The above is true and correct in every particular.

In other cases again some subliminal sense of smell may be conjectured. Tactile sensibility, too, must be carefully allowed for. The sense of varying resistance in the air may reach in some seeing persons, as well as in the blind, a high degree of acuteness.

But there are cases of sudden motor inhibition where no warning can well have been received from hyperaesthetic sensation, where we come, as it seems, to telaesthesia or to spirit guardianship.

(From Proceedings, S. P. R., vol. xi, p. 459.)

Four years ago, I made arrangements with my nephew, John W. Parsons, to go to my office after supper to investigate a case. We walked along together, both fully determined to go up into the office, but just as I stepped upon the doorsill of the drug store, in which my office was situated, some invisible influence stopped me instantly. I was much surprised, felt like I was almost dazed, the influence was so strong, almost like a blow, I felt like I could not make another step. I said to my nephew, 'John, I do not feel like going into the office now; you go and read Flint and Aitken on the subject.' He went, lighted the lamp, took off his hat, and just as he was reaching for a book the report of a large pistol was heard. The ball entered the window near where he was standing, passed near to and over his head, struck the wall and fell to the floor. Had I been standing where he was, I would have been killed, as I am much taller than he. The pistol was fired by a man who had an old grudge against me, and had secreted himself in a vacant house near by to assassinate me.

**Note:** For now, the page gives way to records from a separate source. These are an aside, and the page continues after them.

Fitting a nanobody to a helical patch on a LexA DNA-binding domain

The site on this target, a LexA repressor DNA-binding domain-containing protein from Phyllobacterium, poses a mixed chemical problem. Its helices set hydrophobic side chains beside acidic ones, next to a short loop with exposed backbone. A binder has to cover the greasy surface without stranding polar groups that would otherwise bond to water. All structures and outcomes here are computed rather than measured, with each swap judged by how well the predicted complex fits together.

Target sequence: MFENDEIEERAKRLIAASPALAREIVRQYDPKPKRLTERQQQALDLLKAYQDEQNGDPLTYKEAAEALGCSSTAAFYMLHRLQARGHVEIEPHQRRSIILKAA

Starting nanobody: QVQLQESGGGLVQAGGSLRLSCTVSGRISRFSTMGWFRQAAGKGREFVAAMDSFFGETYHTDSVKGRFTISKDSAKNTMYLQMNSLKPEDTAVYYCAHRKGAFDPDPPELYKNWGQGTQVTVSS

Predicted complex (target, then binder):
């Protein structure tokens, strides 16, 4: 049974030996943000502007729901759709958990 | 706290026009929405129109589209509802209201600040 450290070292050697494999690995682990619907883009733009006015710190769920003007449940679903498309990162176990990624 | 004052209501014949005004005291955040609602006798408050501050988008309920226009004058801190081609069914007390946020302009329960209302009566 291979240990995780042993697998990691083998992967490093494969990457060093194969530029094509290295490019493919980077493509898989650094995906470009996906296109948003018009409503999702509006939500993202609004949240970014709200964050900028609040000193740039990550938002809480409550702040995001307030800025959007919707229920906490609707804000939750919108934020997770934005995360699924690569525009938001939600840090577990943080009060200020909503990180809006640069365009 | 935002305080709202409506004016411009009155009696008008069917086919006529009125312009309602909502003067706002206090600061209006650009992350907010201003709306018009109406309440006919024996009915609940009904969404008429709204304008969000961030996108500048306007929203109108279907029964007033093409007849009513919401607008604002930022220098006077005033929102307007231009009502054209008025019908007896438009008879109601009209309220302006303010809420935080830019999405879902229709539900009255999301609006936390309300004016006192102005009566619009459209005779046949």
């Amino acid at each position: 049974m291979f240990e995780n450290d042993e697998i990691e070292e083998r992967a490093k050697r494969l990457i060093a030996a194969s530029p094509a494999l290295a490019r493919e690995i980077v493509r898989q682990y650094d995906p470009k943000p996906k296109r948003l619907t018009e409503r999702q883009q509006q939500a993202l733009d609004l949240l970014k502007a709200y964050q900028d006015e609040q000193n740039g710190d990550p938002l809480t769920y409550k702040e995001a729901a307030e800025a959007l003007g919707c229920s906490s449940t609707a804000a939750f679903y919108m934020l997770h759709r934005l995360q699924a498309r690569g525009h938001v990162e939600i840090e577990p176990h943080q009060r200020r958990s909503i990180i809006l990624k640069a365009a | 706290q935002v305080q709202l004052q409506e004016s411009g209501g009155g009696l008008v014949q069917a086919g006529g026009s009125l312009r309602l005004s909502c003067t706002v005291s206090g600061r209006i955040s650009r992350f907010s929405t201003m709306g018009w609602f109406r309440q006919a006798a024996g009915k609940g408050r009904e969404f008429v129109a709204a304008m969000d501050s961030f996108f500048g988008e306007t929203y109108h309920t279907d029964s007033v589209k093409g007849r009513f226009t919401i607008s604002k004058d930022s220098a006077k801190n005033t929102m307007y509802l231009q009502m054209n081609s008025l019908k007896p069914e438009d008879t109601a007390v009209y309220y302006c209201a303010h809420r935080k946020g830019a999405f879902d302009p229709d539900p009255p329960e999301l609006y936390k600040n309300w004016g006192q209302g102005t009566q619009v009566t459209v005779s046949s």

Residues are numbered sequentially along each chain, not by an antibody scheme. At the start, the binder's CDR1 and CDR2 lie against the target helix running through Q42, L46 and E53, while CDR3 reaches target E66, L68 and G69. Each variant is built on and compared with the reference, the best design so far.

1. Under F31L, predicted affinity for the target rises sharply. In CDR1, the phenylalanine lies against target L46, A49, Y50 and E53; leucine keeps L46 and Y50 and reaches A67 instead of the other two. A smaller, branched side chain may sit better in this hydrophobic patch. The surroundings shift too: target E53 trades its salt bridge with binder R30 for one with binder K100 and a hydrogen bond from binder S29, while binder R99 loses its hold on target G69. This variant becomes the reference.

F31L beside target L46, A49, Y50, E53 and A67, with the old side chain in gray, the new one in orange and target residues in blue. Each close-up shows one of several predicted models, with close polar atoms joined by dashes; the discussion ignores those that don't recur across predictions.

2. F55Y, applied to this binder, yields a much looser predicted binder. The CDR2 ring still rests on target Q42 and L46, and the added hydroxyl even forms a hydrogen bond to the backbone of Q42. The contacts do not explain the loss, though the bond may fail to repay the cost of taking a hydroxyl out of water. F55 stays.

This impression was unlike any that I ever had before. All my former impressions were slow in their development, grew stronger and stronger, until the maximum was reached. I did not feel that I was in any danger, and could not understand what the strong impression meant. The fellow was drunk, had been drinking for two weeks. If my system had been in a different condition - I had just eaten supper - I think I would have received along with the impression some knowledge of the character of the danger, and would have prevented my nephew from going into the office.

I am fully satisfied that the invisible and unknown intelligence did the best that could have been done, under the circumstances, to save us from harm.

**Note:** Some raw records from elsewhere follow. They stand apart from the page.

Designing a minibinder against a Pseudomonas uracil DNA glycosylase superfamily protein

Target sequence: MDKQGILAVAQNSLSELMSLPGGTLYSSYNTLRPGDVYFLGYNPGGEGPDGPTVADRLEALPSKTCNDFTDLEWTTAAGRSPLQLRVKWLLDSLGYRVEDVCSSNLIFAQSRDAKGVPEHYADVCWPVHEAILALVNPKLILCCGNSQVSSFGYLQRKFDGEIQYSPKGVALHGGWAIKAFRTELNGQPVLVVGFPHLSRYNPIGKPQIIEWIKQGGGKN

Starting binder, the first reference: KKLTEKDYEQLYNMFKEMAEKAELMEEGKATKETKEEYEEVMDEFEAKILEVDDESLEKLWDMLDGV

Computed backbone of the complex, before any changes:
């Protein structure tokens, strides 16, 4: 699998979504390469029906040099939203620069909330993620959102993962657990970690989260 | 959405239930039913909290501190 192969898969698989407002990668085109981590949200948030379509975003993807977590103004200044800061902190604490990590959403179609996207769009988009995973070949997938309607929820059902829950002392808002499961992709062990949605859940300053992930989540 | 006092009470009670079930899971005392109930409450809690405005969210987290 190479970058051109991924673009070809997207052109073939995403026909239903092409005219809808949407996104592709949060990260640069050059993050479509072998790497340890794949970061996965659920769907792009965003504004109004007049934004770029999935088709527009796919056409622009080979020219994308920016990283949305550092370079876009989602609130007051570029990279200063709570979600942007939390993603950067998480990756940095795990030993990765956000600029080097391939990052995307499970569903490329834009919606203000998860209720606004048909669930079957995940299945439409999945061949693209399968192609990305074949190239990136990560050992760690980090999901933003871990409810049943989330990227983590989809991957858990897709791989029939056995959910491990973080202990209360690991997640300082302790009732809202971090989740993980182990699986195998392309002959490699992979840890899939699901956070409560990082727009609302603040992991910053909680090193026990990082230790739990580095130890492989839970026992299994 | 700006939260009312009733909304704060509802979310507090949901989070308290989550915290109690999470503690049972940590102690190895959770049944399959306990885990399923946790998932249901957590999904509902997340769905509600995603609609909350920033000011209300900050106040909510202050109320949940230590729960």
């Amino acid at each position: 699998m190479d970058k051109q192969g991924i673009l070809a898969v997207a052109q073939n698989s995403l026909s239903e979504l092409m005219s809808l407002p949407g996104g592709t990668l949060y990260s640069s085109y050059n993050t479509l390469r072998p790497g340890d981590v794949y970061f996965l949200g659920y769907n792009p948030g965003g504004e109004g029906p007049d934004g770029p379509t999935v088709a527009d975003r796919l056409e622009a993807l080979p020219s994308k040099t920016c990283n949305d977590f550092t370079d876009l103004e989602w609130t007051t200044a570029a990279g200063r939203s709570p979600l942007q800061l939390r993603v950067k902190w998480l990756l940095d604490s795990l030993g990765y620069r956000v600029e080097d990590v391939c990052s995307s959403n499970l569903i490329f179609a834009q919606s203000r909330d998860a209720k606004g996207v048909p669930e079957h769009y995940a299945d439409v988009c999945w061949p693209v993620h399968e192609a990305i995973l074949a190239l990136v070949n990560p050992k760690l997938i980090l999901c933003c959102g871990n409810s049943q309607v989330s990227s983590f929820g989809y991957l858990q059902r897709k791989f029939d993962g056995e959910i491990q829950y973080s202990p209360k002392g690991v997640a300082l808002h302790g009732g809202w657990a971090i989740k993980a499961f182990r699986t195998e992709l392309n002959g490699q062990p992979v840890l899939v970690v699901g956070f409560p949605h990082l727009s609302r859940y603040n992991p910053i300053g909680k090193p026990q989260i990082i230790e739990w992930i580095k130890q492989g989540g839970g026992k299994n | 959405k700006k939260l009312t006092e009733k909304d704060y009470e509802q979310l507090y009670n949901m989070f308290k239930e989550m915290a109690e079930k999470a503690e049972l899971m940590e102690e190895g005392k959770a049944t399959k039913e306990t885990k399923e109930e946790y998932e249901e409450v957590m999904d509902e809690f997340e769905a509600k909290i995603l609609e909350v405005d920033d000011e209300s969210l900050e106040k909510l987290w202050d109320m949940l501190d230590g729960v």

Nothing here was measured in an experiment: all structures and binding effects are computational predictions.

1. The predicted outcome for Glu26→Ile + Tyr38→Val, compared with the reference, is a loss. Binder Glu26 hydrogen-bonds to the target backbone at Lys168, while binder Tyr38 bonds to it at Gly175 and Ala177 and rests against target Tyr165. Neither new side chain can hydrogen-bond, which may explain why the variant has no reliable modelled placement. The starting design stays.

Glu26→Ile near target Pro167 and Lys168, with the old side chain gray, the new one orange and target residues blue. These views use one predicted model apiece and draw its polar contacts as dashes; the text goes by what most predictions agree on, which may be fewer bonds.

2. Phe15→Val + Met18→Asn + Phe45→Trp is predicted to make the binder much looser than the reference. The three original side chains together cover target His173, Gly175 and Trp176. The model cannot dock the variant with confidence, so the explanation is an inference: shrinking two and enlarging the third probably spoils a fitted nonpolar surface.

D. J. PARSONS, M. D., Sweet Springs, Mo.

(The above account was received in a letter from Dr. D. J. Parsons, dated December 15th, 1891.)

Statement of Dr J. W. PARSONS

About four years ago my uncle, Dr D. J. Parsons, and I were going to supper, when a man halted us and expressed a desire for medical advice. My uncle requested him to call the next morning, and as we walked along he said the case was a bad one and that we would come back after supper and go to the office and examine the authorities on the subject. After supper we returned, walked along together on our way to the office, but just as we reached the door of the drug store he very unexpectedly, to me, stopped suddenly, which caused me to stop too; we stood there together a few seconds, and he remarked to me that he did not feel like going into the office then, or words to that effect, and told me to go and examine Flint and Aitken. I went, lit the lamp, and just as I was getting a book, a pistol was fired into the office, the ball passing close to my head, struck the east wall, then the north, and fell to the floor.

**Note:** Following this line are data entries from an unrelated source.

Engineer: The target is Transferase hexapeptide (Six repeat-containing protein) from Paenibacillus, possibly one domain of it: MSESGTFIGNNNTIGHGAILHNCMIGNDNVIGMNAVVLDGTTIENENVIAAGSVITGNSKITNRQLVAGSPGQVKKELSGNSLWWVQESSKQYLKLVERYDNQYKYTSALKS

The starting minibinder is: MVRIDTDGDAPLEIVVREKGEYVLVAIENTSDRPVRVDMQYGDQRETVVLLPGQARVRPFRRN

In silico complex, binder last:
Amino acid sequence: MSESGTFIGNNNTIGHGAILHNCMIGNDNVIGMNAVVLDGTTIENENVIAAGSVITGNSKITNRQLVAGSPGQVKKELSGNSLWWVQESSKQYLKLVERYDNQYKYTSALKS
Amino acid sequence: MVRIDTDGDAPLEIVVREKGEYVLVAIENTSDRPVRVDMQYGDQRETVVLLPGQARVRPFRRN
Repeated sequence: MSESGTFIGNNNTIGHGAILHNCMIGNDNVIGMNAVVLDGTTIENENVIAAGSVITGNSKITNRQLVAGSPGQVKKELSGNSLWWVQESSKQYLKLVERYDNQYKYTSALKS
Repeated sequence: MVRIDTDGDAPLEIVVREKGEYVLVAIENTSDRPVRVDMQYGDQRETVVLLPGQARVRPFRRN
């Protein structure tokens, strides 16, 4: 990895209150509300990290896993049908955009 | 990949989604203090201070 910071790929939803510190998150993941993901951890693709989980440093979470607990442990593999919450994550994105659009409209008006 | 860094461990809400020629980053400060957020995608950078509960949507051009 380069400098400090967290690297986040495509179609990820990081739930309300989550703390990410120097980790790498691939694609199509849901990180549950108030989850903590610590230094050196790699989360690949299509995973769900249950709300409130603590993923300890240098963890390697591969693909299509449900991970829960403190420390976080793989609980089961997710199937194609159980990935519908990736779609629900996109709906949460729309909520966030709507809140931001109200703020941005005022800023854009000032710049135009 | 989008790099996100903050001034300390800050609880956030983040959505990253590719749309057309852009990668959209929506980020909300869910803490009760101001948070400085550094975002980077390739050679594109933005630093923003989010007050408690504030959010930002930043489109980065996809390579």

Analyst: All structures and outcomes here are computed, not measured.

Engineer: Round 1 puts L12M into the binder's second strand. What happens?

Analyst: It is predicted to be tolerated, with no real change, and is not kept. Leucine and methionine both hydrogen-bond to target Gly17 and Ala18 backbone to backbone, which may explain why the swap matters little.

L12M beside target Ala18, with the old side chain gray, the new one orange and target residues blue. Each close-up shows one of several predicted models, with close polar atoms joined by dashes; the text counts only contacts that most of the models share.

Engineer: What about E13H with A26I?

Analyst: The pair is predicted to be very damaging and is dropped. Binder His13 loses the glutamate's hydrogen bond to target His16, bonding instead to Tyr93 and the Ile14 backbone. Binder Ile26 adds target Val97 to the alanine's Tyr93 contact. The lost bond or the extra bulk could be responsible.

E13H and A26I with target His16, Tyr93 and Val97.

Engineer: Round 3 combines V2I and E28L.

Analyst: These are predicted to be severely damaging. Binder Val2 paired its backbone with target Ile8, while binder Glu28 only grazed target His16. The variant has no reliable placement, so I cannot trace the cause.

This 5th day of July, 1891.

JOHN W. PARSONS [Ladonia, Texas].

In the next group of cases, we reach a class of massive motor impulses which are almost entirety free from any sensory admixture. Take for instance the case of Mr Garrison, who left a religious meeting in the evening, and walked eighteen miles under the strong impulse to see his mother, and found her dead. The account is given in the Journal, S.P.R., vol. viii, p. 125.

In another case, that of Major Kobbe given in "Phantasms of the Living", vol. i, p. 288, the percipient was prompted to visit a distant cemetery, without any conscious reason, and there found his father, who had, in fact, for certain unexpected reasons, sent to his son, Major Kobbe, a request (accidentally not received) to meet him at that place and hour.

In a third case, given in "Phantasms of the Living", vol. I, p. 285, Mr Skirving was Irresistibly compelled to leave his work and go home - why, he knew not - at the moment when h's wife was in fact calling for him in the distress of a serious accident. See also a case given in "Phantasms of the Living", vol.II, p. 377, where a bricklayer has a sudden impulse to run home, and arrives just in time to save the life of his little boy, who had set himself on fire.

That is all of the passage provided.